Background/aims: Hepatitis G virus (HGV) and hepatitis GB virus-C (GBV-C) are recently identified non-A-E hepatitis-associated viruses. The prevalence of HGV/GBV-C in the general population is high (1.0-1.7%), but data on the clinical and histological manifestations of the new viruses are sparse. In the present study we investigated the prevalence and clinical and histological manifestation of HGV/GBV-C infections in patients with elevated aminotransferase levels of unknown etiology.
Methods: In 52 of 630 consecutive patients referred for evaluation of elevated aminotransferases the underlying liver disease remained unknown. Serum samples of these 52 patients with elevated aminotransferase levels of unknown etiology were tested for HGV/GBV-C RNA by reverse transcription-polymerase chain reaction (RT-PCR) using primers deduced from nonstructural regions. Cloned PCR products were sequenced and compared by phylogenetic analysis.
Results: HGV/GBV-C RNA was consistently detected in 7 of the 52 patients (13%). Sequence and phylogenetic analysis revealed the presence of only one subtype, with nucleotide sequence homologies between 86 and 91%. All seven patients had persistent viremia for at least 9 months. In six patients liver function test results normalized, and alanine aminotransferase levels remained persistently elevated in only one patient. Four HGV/GBV-C positive and ten HGV/GBV-C negative patients consented to a liver biopsy, which revealed similar results with minimal to mild chronic hepatitis and mild portal fibrosis.

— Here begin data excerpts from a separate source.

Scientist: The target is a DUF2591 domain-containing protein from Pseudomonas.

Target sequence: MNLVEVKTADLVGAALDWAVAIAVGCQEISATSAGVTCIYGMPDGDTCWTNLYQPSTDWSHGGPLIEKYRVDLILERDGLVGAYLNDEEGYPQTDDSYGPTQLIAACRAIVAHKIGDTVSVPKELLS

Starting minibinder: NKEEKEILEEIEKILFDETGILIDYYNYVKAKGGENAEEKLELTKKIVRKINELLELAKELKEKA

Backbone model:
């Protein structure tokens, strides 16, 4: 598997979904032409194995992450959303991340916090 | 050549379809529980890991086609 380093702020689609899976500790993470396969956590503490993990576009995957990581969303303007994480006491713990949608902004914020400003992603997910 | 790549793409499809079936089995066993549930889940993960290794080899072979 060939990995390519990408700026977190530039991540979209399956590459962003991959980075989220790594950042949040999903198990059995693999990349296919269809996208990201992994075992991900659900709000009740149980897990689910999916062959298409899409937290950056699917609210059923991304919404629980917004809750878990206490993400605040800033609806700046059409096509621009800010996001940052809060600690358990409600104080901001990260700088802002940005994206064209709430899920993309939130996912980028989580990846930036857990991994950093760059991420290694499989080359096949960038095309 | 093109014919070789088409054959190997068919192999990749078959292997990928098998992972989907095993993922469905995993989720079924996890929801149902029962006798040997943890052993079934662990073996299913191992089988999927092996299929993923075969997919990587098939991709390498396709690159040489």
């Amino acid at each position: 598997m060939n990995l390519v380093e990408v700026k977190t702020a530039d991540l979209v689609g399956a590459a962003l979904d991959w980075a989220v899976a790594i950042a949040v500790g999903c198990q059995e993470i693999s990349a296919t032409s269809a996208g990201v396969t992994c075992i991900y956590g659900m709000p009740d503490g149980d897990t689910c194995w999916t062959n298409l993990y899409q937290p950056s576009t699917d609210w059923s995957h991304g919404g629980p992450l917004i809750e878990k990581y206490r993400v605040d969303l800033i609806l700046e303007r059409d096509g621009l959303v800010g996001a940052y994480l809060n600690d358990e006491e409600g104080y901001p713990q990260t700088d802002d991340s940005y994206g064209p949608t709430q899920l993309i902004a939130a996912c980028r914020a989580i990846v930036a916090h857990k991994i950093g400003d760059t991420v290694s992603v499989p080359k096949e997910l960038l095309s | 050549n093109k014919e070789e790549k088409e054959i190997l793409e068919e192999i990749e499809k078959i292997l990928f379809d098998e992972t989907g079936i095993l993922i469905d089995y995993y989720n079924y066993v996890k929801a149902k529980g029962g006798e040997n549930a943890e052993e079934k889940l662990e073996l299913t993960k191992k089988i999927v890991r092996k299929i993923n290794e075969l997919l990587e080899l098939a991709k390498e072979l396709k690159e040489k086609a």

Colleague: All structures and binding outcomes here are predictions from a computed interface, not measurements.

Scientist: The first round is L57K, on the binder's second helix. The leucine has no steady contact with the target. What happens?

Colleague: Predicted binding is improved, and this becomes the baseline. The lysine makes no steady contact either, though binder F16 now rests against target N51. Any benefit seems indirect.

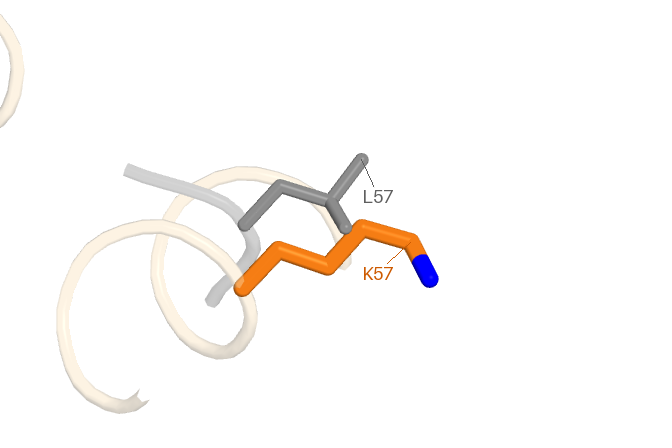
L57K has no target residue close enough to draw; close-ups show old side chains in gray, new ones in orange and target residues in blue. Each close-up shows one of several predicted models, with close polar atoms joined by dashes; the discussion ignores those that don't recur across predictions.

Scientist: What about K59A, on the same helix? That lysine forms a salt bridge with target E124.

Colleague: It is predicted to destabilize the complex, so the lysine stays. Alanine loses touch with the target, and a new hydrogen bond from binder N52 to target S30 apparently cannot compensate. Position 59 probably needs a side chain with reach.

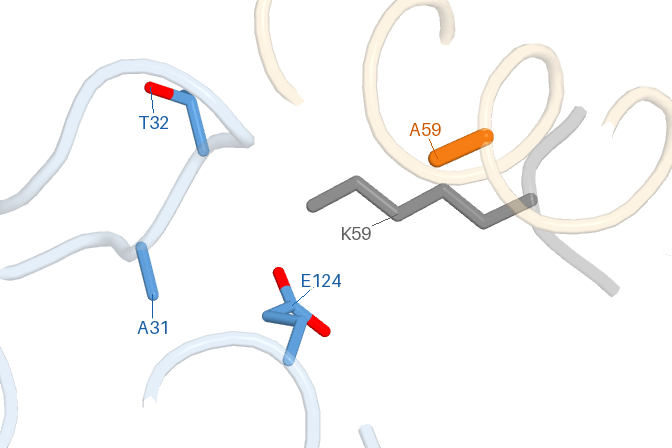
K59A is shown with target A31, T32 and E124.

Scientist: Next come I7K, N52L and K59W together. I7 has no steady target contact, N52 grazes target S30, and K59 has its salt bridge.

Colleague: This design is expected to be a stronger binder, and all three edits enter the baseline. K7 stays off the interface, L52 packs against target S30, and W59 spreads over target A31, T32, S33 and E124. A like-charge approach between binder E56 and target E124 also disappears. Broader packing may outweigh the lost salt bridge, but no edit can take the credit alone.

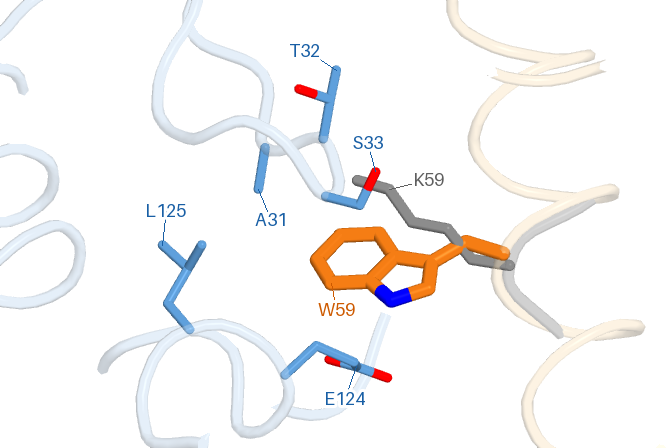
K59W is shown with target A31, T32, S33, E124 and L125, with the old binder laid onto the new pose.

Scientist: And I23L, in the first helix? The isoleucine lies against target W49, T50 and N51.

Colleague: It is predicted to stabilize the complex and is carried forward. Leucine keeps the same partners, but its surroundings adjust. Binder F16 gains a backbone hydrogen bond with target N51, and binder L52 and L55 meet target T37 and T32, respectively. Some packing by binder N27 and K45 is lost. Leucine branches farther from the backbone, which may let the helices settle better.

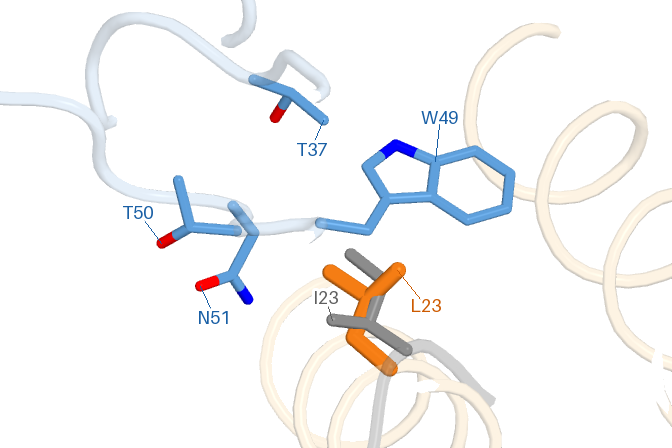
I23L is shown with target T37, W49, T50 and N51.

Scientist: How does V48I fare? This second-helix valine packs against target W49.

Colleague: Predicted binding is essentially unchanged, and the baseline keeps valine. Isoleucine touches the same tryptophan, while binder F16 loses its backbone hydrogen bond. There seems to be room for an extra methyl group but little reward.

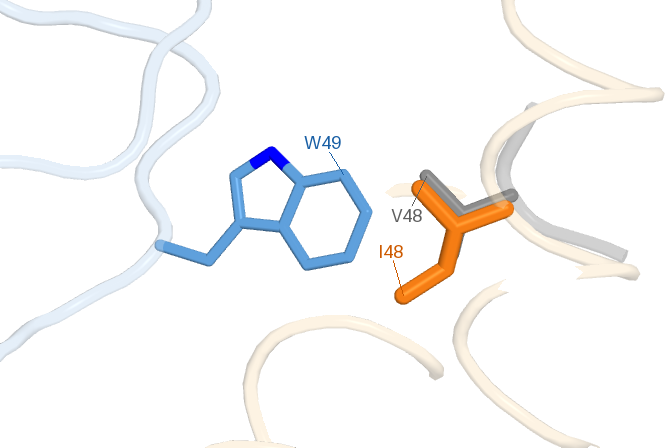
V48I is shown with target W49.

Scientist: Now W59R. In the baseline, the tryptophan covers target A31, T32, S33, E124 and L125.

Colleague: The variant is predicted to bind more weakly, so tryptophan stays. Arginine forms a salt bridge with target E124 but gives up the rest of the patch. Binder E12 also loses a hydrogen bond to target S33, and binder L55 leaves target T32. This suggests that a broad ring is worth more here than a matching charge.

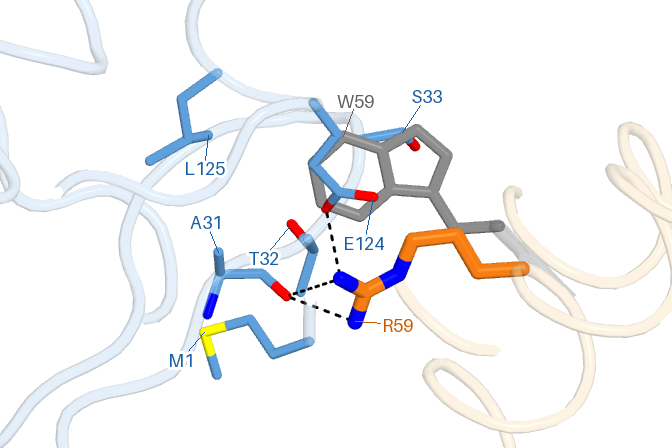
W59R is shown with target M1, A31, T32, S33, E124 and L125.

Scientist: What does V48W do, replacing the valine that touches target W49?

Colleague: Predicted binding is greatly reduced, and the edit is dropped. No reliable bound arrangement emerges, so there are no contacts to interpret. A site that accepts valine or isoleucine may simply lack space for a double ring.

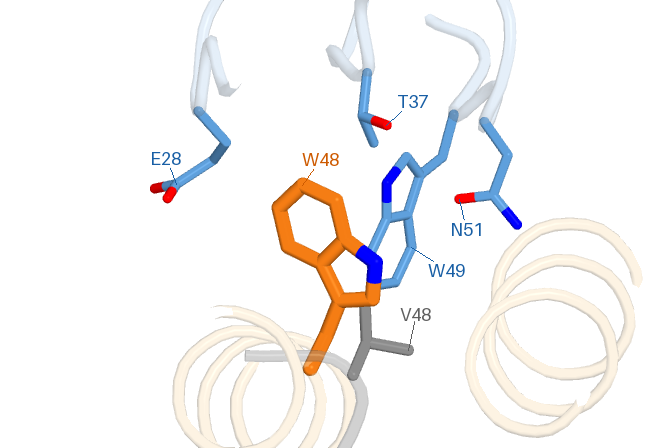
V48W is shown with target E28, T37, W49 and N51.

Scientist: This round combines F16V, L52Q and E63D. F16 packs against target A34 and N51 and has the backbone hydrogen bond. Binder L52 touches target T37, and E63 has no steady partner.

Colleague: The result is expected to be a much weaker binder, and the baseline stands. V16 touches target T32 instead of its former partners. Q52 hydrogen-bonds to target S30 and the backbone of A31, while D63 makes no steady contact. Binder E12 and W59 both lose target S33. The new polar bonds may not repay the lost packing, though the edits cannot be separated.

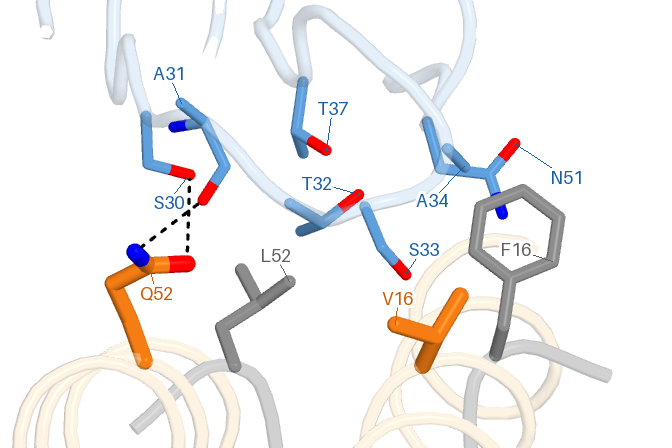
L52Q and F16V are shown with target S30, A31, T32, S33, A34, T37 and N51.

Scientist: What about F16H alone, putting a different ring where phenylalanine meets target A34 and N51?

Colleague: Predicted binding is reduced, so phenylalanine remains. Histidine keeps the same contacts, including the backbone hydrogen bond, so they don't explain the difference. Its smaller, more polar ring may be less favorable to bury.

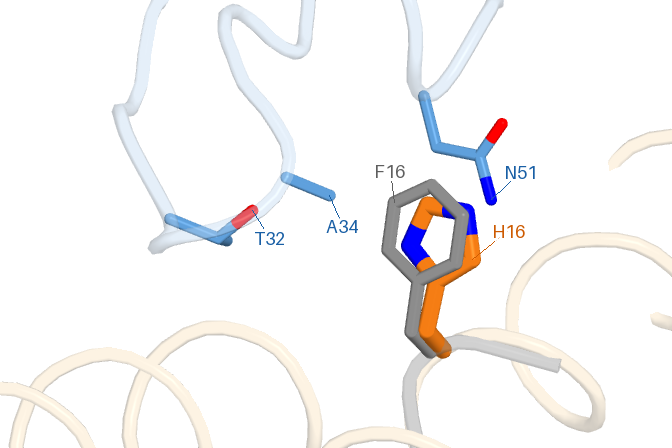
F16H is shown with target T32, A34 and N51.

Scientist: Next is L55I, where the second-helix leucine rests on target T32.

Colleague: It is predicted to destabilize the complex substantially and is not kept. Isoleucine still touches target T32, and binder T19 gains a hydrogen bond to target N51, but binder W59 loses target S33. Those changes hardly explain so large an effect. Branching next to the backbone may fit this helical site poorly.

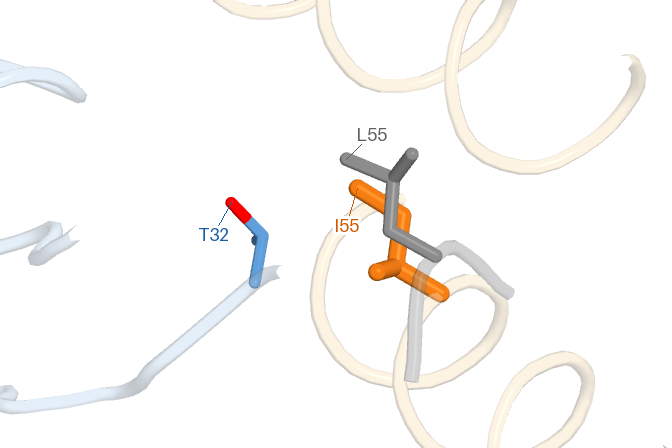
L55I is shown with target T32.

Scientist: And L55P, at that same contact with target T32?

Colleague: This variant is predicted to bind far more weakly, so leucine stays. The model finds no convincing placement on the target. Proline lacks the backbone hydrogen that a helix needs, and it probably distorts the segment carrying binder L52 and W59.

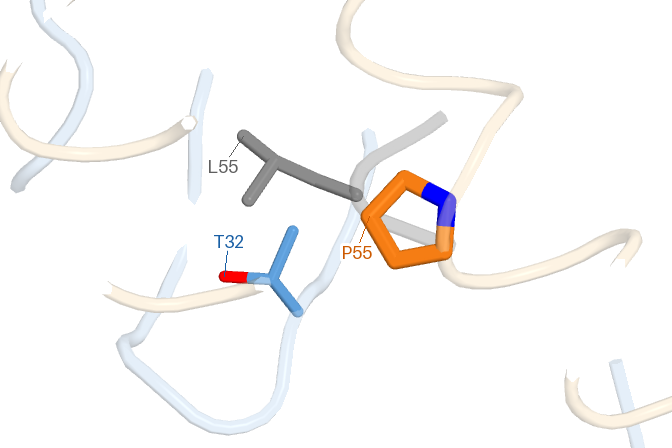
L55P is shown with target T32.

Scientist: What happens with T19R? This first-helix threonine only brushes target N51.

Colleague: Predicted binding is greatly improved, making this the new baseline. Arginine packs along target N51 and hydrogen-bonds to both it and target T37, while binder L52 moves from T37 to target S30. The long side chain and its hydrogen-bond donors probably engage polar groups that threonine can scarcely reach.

Conclusions: The prevalence of HGV/GBV-C infections in patients with elevated aminotransferases of unknown etiology is low. Since clinical, biochemical and histomorphologic features of patients with elevated aminotransferases of unknown etiology with and without HGV/GBV-C infection are indistinguishable, the role of HGV/GBV-C in the pathogenesis of chronic liver disease appears insignificant.